What is needed. Start at the first line of the material below and retype each line through the one containing "This is the", exactly.
(Beginning of Dataset records)
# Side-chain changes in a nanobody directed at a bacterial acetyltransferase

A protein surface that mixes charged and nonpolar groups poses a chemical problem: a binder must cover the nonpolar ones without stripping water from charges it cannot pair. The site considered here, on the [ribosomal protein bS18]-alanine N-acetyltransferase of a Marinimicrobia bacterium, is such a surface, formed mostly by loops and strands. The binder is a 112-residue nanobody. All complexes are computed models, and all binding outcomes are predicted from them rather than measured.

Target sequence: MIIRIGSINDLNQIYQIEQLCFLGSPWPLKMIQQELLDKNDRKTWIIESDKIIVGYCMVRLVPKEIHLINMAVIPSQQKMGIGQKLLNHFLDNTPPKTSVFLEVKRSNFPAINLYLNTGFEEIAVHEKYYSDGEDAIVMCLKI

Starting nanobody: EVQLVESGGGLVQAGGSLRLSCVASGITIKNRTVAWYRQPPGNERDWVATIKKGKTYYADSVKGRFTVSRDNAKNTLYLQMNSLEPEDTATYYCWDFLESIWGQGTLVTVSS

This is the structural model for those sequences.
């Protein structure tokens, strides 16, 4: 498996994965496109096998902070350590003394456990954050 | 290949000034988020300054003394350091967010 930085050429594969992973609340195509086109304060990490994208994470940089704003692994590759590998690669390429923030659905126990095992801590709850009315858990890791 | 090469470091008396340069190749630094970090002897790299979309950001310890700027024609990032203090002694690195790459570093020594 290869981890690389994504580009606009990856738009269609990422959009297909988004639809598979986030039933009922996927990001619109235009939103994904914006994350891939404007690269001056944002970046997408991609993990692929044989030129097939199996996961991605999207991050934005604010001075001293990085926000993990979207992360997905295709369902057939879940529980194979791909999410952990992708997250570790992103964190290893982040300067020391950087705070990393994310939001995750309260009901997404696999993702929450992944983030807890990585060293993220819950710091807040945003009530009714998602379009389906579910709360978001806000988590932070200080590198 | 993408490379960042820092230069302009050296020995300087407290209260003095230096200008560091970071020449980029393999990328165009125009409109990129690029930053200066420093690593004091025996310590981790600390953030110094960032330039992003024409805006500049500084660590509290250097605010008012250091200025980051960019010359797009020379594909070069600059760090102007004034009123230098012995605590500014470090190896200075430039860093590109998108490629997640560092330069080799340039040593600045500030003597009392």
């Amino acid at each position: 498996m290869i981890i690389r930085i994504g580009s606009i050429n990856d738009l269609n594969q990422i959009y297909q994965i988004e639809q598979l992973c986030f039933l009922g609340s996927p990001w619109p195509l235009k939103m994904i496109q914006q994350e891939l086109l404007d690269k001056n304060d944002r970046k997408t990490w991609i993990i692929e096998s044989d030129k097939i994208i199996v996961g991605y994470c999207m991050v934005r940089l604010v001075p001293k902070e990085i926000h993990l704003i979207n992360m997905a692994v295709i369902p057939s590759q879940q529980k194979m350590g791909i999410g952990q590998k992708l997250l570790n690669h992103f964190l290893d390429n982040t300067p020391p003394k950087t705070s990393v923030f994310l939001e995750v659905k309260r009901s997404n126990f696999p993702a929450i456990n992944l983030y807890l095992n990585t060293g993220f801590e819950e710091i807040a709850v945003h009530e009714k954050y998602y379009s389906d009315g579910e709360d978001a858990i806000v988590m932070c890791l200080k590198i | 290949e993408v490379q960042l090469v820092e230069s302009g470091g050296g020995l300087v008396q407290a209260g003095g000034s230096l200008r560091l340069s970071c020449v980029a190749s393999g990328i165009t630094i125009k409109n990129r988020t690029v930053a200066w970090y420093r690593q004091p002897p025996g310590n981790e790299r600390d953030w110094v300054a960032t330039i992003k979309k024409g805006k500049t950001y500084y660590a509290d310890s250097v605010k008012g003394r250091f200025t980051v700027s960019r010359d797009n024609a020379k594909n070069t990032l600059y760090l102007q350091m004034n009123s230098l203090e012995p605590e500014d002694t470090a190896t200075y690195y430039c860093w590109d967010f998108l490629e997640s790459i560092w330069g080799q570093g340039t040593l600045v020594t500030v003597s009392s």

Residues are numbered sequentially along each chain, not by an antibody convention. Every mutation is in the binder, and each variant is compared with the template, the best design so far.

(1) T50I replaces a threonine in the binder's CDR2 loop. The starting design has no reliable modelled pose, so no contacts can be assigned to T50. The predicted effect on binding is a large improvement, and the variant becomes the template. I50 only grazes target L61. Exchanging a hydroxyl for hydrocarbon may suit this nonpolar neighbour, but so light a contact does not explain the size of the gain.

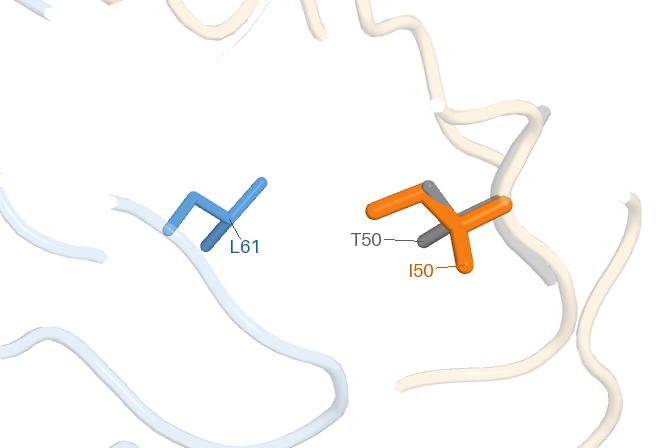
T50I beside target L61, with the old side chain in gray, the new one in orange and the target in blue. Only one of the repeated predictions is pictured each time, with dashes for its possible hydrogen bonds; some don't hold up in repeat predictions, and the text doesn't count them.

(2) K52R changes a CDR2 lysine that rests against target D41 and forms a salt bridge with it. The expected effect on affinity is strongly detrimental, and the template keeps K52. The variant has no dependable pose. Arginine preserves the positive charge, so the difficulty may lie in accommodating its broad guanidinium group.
(End of Dataset records)
Written solution.
# Side-chain changes in a nanobody directed at a bacterial acetyltransferase

A protein surface that mixes charged and nonpolar groups poses a chemical problem: a binder must cover the nonpolar ones without stripping water from charges it cannot pair. The site considered here, on the [ribosomal protein bS18]-alanine N-acetyltransferase of a Marinimicrobia bacterium, is such a surface, formed mostly by loops and strands. The binder is a 112-residue nanobody. All complexes are computed models, and all binding outcomes are predicted from them rather than measured.

Target sequence: MIIRIGSINDLNQIYQIEQLCFLGSPWPLKMIQQELLDKNDRKTWIIESDKIIVGYCMVRLVPKEIHLINMAVIPSQQKMGIGQKLLNHFLDNTPPKTSVFLEVKRSNFPAINLYLNTGFEEIAVHEKYYSDGEDAIVMCLKI

Starting nanobody: EVQLVESGGGLVQAGGSLRLSCVASGITIKNRTVAWYRQPPGNERDWVATIKKGKTYYADSVKGRFTVSRDNAKNTLYLQMNSLEPEDTATYYCWDFLESIWGQGTLVTVSS

This is the structural model for those sequences.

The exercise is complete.